La periferia è totalmente dimenticata e lasciata a se stessa, perché quelle colline e quelle montagne dimenticate dalla politica non sono più in grado di produrre lavoro, turismo, nascite
E allora, invece che risolvere i problemi creando lavoro, turismo, investendo sul territorio e sulla culla ambientale che incornicia l’Emilia-Romagna risanando il calo demografico e quindi non chiudendo i punti nascite (che non si sarebbero dovuti chiudere comunque) si preferisce lasciare tutto al caso, si preferiscono lasciare alla provvidenza o alla possibilità che cada la manna dal Cielo ben 5161 punti critici fra frane e altri disastri urbanistici.
Si opta, cioè, sull’amministrare senza governare: una assurda logica che però inizia ad andare a genio ad una altrettanta assurda sinistra, che propende verso l’amministrazione dei ricchi e della globalizzazione delle città metropolitane.
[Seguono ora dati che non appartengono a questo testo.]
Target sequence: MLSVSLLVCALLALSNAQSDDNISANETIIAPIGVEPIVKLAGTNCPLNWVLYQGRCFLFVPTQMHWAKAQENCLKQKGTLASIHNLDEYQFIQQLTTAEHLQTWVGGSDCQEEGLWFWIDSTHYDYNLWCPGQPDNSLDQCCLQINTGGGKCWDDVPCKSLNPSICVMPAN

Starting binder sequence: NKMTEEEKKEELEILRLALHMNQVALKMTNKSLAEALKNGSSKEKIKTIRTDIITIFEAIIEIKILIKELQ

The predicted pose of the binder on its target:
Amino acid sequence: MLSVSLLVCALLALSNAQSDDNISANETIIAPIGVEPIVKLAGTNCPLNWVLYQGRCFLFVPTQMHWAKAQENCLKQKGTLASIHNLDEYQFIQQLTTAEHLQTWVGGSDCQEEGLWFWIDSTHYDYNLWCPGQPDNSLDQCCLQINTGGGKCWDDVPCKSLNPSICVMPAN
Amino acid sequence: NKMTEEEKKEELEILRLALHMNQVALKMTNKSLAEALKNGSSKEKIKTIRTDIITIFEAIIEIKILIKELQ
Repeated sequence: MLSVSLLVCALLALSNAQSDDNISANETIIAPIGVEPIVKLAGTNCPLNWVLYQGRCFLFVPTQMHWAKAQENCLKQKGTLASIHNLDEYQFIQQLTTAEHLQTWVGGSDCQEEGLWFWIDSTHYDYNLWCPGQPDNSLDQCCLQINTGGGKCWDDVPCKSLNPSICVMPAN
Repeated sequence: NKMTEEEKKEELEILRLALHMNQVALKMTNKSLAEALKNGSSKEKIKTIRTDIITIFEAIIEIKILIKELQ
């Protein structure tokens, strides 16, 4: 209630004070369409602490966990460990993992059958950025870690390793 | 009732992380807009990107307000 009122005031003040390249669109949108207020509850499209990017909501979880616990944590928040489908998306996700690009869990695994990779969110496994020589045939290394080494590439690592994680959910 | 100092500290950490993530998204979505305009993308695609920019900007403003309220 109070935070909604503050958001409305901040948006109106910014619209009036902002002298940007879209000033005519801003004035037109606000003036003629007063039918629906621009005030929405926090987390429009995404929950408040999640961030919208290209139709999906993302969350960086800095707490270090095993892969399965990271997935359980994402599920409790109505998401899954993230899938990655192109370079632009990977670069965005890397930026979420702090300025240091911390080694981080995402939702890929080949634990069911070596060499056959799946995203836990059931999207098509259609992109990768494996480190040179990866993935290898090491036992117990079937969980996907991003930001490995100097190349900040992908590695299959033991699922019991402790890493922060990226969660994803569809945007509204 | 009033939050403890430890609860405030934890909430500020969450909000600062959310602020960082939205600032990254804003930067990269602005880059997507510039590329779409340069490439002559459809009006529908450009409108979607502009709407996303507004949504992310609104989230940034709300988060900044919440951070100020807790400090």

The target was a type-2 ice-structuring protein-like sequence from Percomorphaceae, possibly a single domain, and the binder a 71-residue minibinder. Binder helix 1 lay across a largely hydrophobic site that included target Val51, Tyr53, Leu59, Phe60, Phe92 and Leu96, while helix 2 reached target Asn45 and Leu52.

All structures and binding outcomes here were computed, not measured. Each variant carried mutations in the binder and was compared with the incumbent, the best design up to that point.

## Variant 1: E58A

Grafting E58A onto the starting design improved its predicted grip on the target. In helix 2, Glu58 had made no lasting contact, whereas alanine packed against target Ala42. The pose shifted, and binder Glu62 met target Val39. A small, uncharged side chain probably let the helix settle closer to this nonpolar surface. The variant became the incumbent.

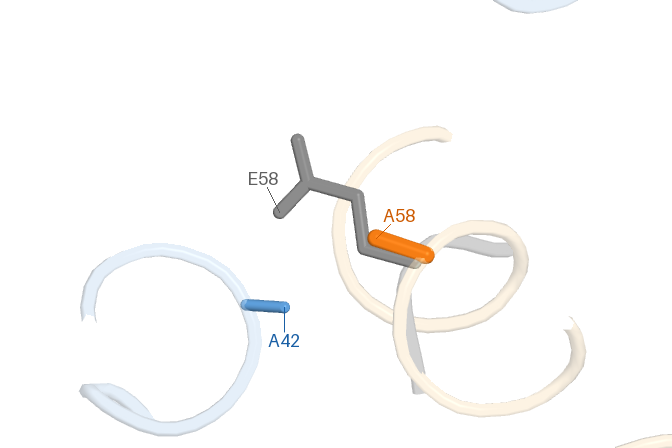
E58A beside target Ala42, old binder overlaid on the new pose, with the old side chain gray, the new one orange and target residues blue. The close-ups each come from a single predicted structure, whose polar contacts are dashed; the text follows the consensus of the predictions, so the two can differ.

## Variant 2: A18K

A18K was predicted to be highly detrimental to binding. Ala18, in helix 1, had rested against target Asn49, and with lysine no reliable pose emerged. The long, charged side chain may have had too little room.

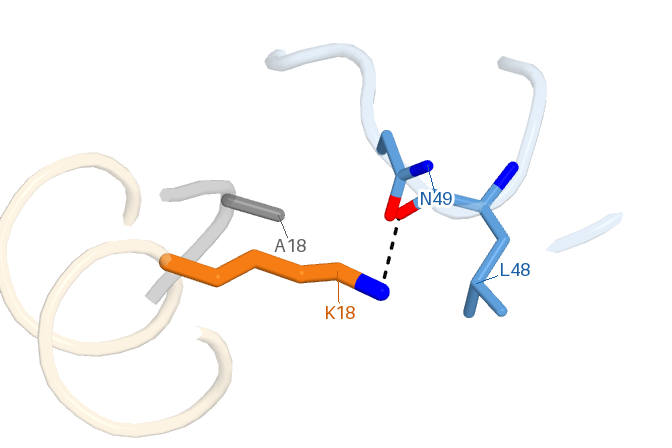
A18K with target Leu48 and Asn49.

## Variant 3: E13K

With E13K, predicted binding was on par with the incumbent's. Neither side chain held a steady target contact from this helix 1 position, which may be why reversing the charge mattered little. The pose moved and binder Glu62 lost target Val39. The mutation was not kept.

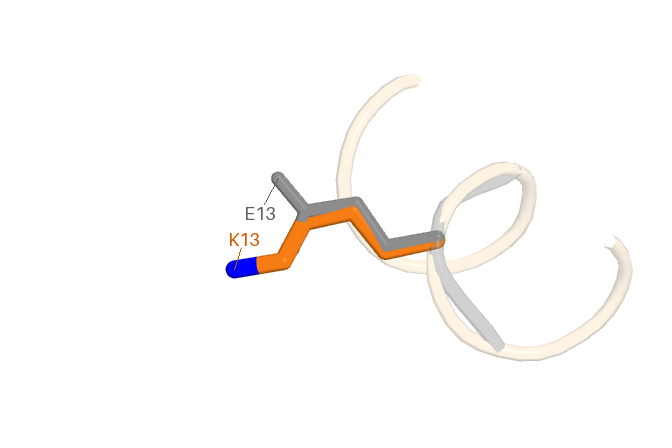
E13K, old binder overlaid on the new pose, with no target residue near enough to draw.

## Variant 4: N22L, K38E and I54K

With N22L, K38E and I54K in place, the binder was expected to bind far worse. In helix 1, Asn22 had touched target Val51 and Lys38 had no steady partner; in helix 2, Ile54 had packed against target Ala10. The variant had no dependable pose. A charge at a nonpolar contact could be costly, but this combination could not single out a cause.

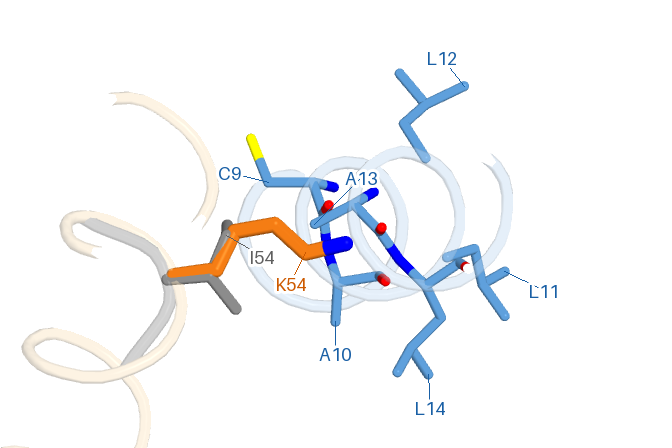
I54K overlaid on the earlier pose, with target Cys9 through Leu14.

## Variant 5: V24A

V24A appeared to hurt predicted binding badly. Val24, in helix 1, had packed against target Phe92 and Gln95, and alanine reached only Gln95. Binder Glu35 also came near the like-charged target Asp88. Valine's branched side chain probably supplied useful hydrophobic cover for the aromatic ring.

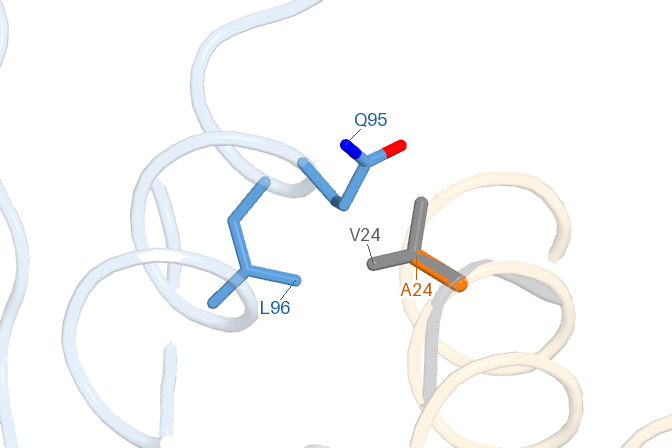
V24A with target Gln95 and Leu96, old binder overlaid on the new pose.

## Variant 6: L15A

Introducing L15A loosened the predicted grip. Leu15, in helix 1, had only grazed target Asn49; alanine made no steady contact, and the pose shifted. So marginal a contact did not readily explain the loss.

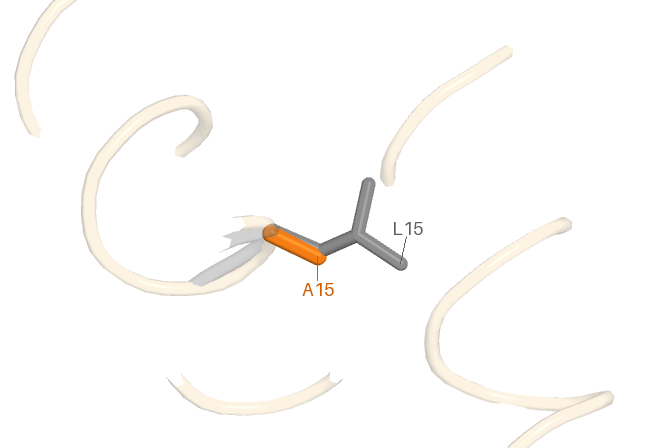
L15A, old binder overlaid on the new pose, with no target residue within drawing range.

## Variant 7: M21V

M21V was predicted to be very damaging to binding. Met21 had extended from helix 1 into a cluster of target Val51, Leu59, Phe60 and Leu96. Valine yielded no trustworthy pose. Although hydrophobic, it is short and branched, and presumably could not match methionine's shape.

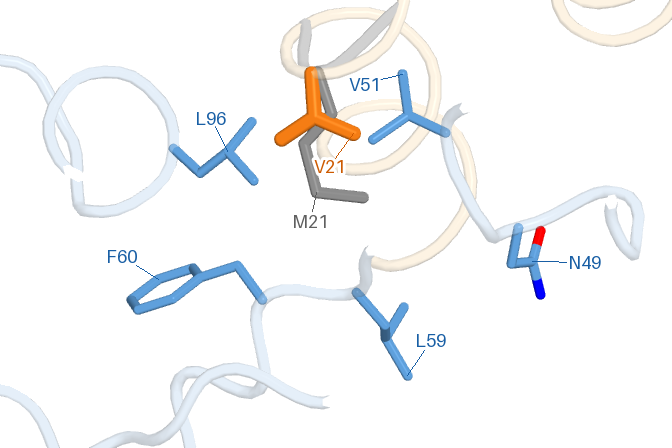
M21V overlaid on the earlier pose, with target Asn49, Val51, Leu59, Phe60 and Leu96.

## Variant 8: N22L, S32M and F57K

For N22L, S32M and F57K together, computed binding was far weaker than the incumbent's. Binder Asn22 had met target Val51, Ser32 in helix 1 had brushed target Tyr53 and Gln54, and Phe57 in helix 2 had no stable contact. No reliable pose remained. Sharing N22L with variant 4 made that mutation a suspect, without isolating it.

I notori comunisti con il Rolex, insomma.
Si opta, cioè, sull’amministrare senza governare: una assurda logica che però inizia ad andare a genio ad una altrettanta assurda sinistra, che propende verso l’amministrazione dei ricchi e della globalizzazione delle città metropolitane
Ecco perché in Appennino ha stravinto il populismo, cioè quella politica che sta vicino al popolo, che riguarda il popolo, che si interessa del popolo senza occhiali dorati tondi e risvoltino radical-chic al pantalone in tono con la barba curata e (poco velatamente) hipster.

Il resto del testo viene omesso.